Founded in 1973, the world’s second-largest repository of LGBT history began as a few boxes of books and news clippings in Ron Dayman’s basement. Dayman, along with other contributors to the groundbreaking queer journal The Body Politic, launched the CLGA—originally called the Gay Liberation Movement Archives—to address the fact that there was basically no collected information on LGBT communities. “A lot of records were destroyed back then,” says Karen Stanworth, a fine arts professor at York University and a CLGA director.

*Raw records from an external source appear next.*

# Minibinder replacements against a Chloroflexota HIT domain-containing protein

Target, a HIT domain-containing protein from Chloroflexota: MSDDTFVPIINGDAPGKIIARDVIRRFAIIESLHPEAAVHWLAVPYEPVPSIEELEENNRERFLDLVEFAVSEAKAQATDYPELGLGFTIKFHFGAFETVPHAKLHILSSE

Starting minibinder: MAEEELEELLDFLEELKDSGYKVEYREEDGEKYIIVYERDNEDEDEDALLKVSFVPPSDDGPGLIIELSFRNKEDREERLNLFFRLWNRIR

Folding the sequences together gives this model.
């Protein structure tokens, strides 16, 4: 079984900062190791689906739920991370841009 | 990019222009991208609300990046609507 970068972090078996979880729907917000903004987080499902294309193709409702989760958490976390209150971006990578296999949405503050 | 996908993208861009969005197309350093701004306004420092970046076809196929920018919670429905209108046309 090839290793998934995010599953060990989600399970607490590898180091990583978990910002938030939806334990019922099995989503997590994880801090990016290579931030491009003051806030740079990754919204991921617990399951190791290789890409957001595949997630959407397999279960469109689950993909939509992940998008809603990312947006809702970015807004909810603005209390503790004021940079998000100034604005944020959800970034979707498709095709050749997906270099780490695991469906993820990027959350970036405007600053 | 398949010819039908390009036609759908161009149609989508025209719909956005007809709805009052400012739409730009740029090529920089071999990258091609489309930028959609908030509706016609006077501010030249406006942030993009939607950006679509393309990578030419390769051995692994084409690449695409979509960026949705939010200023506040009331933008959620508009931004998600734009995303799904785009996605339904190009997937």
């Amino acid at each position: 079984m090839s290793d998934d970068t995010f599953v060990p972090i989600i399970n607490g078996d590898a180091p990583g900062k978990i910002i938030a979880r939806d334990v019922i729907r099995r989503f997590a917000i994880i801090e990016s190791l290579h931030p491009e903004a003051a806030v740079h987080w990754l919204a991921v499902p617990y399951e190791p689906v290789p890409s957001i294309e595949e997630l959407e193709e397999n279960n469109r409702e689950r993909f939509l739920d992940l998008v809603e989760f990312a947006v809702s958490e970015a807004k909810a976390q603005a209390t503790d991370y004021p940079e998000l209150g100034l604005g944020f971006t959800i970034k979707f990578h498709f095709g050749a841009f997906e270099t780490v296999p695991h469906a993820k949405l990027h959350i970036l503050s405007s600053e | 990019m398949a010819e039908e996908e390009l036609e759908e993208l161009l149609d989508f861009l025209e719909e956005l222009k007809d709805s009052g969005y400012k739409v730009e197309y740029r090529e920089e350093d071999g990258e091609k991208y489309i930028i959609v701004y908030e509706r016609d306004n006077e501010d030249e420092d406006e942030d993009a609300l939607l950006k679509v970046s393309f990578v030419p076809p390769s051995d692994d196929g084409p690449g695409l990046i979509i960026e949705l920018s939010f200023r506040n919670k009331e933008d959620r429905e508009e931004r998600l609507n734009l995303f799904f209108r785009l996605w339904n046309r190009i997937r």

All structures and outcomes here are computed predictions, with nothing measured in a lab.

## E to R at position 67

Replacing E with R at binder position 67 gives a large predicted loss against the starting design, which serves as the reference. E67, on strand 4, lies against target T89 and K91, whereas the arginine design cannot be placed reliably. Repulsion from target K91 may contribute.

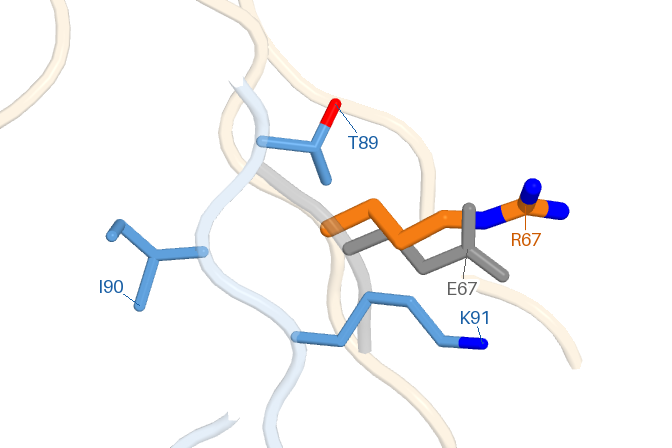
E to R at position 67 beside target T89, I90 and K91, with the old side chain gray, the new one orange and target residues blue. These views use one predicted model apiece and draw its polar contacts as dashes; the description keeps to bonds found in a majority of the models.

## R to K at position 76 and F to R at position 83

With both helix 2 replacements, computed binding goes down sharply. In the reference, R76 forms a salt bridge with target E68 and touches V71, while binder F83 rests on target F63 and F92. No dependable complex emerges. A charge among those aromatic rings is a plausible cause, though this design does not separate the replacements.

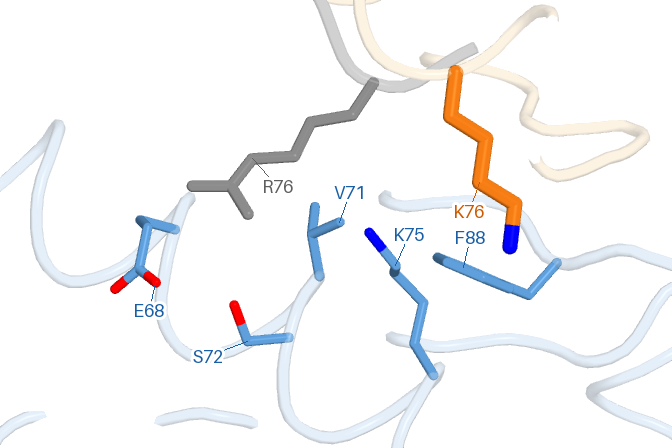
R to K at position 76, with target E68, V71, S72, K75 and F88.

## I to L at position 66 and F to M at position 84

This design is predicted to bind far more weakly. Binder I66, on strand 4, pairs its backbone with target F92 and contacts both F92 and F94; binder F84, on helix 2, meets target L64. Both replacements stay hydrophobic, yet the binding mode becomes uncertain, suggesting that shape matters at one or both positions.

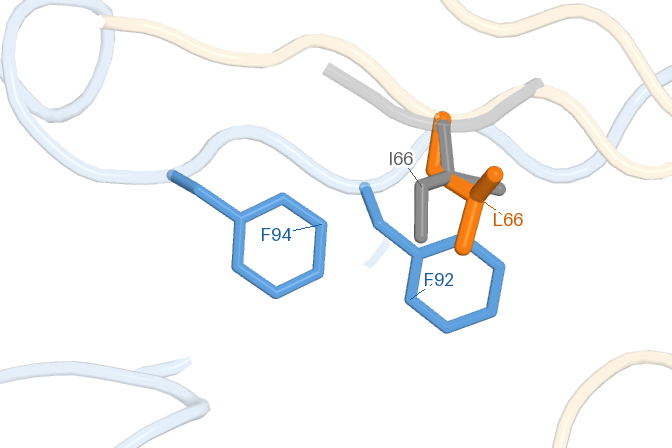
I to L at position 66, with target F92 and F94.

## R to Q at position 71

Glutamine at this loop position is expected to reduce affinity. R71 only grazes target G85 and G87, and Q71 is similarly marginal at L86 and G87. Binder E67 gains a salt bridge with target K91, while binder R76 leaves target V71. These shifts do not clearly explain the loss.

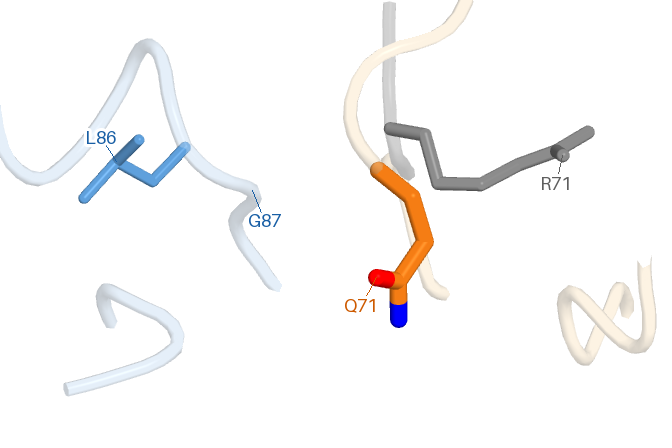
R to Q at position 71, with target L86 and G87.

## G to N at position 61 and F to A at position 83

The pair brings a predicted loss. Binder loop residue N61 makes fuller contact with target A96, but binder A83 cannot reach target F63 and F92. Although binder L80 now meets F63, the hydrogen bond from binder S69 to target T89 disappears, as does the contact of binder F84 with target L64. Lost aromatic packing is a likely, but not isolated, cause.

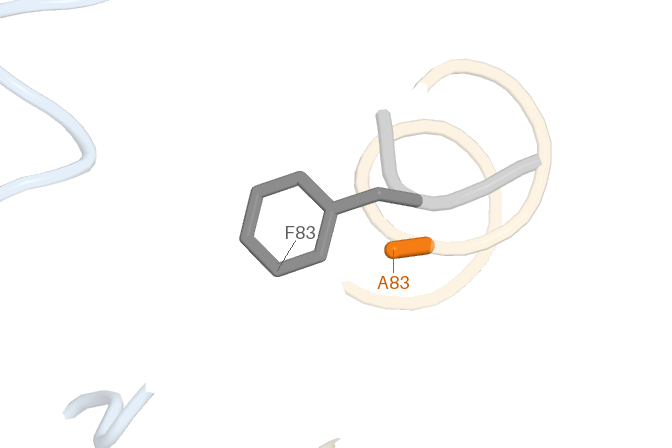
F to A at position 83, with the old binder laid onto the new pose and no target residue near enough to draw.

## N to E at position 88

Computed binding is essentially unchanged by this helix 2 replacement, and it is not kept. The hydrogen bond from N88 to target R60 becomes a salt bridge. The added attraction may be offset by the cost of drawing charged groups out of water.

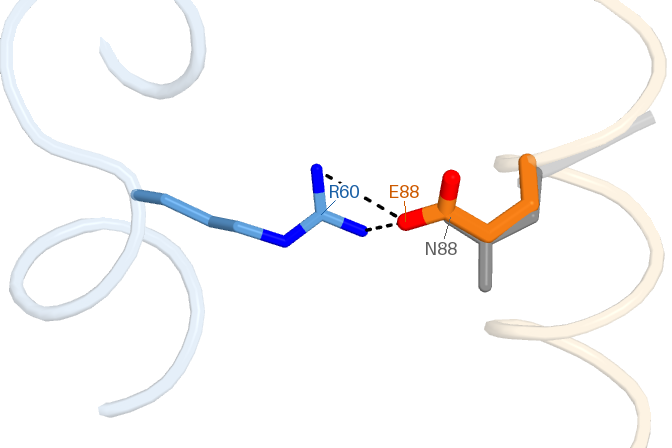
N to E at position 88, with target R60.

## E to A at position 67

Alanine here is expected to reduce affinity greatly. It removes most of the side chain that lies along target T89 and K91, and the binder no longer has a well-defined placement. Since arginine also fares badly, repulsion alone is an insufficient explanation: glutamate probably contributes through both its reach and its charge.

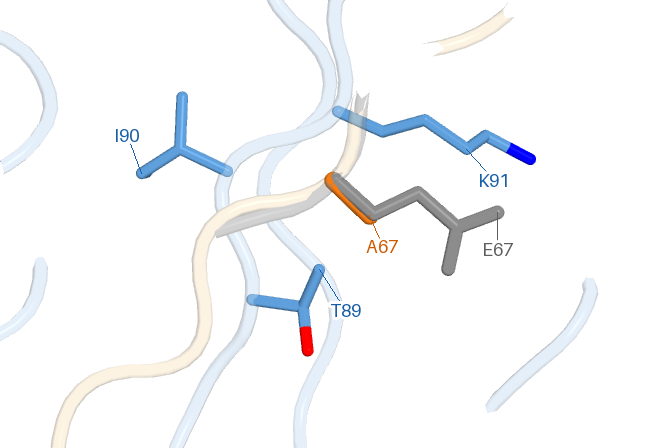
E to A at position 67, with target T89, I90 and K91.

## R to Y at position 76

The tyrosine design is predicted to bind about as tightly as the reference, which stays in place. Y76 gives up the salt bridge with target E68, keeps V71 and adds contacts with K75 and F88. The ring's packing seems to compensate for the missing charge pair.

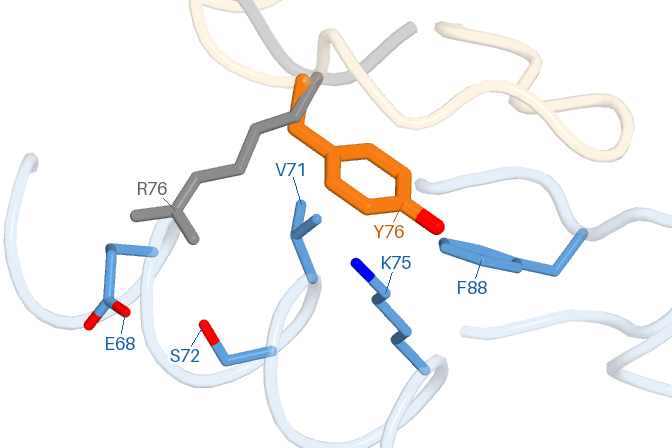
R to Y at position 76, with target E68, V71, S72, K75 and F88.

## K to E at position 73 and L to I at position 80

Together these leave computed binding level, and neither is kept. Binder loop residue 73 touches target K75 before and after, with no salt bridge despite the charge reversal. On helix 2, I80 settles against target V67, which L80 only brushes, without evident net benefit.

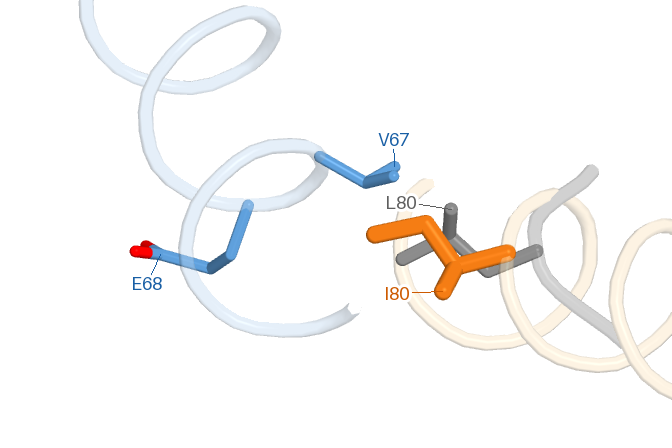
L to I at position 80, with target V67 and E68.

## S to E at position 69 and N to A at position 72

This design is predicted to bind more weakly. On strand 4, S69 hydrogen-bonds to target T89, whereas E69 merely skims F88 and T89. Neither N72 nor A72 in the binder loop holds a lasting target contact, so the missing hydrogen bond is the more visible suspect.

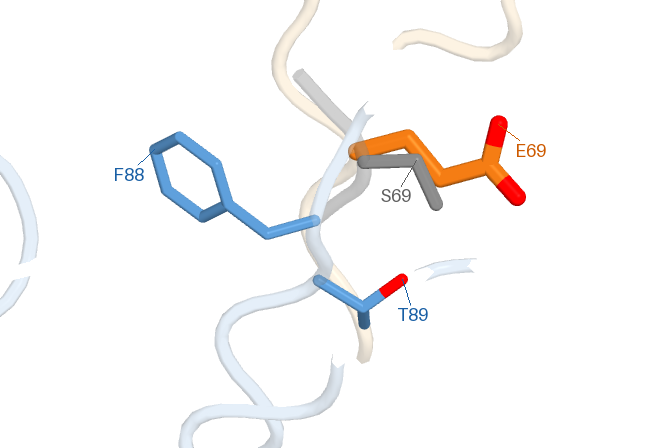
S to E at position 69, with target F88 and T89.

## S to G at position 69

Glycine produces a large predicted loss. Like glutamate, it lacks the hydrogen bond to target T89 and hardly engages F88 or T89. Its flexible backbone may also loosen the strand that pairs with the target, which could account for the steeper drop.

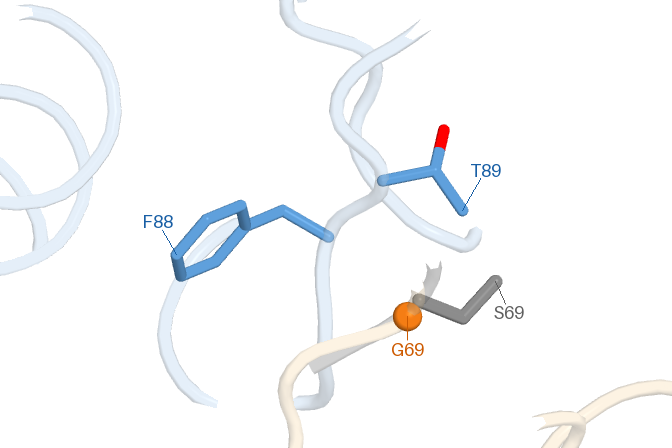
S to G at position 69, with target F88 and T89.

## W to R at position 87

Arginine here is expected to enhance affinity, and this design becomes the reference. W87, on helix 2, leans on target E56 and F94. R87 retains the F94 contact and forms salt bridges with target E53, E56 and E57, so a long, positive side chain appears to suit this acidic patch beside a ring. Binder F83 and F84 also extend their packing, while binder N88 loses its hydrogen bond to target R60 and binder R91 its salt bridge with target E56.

After years of soliciting material from across the country and working in cramped offices, the CLGA opened its Isabella Street location in 2009. Operating as a non-profit, it aims to acquire, preserve, and provide access to material in any medium—be it the diaries of AIDS activist Michael Lynch, or Homocore Hit Parade, a punk-rock compilation produced by Toronto queer zine JDs in 1990. “But we have collections policies,” says volunteer Colin Deinhardt. “We won’t just take any random leather vest or riding crop.”
The building boasts an art gallery too. “Public Sins/Private Desires,” opening June 22, features audio testimonials by older Torontonian lesbians examining their daily lives from 1950 to 1980. “I have young queer students in my courses who say, ‘I don’t have any history because there’s nobody to relate to,’” says Stanworth. “So we’re trying to…fill those archival holes.”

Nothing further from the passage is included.